Problem description: Write out again, exactly, the lines below starting at the one with "Prediction: The modelled" and ending at the one with "How does the".

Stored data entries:
* * * * * * * * *
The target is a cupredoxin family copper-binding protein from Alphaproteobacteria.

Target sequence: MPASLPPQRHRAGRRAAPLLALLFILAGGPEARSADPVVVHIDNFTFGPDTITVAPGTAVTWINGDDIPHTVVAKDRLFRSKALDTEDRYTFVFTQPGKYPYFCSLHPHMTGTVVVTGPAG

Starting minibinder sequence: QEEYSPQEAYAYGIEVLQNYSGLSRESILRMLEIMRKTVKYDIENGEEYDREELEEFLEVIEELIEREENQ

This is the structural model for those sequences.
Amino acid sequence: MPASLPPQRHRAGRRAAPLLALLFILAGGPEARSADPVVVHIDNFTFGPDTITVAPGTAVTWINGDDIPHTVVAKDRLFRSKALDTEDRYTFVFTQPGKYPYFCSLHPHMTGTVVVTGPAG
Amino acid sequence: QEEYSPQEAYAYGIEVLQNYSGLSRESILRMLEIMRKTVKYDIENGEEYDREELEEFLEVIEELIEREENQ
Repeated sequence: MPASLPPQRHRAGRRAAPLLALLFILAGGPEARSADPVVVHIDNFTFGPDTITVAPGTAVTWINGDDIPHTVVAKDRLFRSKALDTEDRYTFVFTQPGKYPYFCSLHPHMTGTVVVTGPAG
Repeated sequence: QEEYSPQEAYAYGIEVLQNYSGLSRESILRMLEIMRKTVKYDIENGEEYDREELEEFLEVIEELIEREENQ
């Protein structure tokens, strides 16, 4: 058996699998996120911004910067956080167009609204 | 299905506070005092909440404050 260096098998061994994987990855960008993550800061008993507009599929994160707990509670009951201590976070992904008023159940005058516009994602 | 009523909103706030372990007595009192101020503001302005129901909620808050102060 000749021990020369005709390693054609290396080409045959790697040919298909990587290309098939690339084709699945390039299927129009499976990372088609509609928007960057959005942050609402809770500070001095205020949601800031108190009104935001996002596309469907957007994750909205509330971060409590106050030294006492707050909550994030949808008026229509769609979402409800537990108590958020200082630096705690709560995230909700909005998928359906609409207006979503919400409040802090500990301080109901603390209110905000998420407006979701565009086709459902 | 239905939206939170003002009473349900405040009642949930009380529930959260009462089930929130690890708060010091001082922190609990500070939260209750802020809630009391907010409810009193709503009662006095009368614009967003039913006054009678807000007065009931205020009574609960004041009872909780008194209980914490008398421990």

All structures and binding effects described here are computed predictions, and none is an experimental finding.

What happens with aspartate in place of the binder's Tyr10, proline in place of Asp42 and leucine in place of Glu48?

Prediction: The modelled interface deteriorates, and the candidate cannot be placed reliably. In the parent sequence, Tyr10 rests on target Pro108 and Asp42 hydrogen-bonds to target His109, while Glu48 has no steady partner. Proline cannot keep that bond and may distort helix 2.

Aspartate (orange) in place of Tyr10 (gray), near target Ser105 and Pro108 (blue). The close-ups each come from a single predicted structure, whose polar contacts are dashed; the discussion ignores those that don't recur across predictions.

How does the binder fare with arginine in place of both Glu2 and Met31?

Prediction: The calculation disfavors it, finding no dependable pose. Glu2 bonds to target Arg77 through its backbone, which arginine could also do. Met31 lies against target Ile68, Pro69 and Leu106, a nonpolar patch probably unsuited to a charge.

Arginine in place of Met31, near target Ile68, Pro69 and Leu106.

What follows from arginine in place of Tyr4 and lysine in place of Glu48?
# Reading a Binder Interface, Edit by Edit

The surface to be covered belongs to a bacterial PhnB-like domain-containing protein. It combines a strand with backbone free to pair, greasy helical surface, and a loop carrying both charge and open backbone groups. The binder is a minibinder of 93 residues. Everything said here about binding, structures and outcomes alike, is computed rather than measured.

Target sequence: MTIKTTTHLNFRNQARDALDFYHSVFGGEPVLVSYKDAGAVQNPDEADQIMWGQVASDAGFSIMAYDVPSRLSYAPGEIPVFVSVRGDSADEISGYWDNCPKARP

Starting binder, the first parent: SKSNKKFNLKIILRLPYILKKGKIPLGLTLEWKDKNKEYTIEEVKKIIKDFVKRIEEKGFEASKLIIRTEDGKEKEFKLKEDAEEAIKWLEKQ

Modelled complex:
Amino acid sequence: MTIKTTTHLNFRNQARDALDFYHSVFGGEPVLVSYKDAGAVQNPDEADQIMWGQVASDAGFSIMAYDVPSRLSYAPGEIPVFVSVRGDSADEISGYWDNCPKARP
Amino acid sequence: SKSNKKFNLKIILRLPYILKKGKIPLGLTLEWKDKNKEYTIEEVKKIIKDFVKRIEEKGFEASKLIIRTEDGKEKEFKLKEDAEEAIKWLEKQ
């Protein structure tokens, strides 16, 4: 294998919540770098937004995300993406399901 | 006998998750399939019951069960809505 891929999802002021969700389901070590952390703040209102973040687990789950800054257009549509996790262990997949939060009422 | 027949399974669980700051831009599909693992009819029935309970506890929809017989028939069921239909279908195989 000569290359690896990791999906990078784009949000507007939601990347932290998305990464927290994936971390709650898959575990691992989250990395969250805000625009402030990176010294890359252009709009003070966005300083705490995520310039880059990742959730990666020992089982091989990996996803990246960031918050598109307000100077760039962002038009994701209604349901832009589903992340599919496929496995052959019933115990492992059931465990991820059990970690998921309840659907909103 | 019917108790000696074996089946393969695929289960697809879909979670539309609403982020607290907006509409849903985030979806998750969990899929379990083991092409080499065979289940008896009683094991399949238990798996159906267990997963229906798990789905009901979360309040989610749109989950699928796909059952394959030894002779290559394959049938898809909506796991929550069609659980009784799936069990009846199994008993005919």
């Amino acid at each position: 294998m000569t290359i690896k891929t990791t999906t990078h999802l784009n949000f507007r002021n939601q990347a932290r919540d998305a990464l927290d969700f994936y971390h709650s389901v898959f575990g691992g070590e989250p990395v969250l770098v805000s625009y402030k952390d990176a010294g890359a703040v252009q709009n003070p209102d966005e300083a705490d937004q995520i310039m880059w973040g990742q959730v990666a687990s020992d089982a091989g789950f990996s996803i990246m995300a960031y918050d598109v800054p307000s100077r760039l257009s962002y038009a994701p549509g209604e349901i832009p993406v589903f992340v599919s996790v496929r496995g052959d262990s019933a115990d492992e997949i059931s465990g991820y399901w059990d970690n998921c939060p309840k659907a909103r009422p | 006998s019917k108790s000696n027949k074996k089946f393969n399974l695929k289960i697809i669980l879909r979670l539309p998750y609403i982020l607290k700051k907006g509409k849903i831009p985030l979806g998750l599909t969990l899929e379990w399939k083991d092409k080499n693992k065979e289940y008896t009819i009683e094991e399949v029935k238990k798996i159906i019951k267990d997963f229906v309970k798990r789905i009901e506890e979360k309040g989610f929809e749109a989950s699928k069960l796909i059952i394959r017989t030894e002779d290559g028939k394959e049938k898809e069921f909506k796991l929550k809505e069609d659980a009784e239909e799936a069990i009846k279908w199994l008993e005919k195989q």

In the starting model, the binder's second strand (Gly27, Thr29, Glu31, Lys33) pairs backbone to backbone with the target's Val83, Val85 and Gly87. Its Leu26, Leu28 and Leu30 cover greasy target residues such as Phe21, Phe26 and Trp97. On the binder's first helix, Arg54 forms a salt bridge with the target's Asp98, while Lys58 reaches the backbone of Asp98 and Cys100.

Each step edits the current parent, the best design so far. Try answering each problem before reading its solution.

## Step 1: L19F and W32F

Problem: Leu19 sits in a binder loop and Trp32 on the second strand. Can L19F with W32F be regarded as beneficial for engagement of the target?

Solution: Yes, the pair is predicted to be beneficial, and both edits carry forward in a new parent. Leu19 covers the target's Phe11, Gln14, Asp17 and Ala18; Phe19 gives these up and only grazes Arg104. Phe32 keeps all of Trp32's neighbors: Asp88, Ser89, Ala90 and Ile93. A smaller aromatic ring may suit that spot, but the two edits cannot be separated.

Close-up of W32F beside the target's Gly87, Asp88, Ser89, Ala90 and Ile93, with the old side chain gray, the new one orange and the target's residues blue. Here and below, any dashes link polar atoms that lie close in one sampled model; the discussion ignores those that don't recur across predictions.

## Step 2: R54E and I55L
* * * * * * * * *
Solution to this exercise:
Prediction: The modelled interface deteriorates, and the candidate cannot be placed reliably. In the parent sequence, Tyr10 rests on target Pro108 and Asp42 hydrogen-bonds to target His109, while Glu48 has no steady partner. Proline cannot keep that bond and may distort helix 2.

Aspartate (orange) in place of Tyr10 (gray), near target Ser105 and Pro108 (blue). The close-ups each come from a single predicted structure, whose polar contacts are dashed; the discussion ignores those that don't recur across predictions.

How does the binder fare with arginine in place of both Glu2 and Met31?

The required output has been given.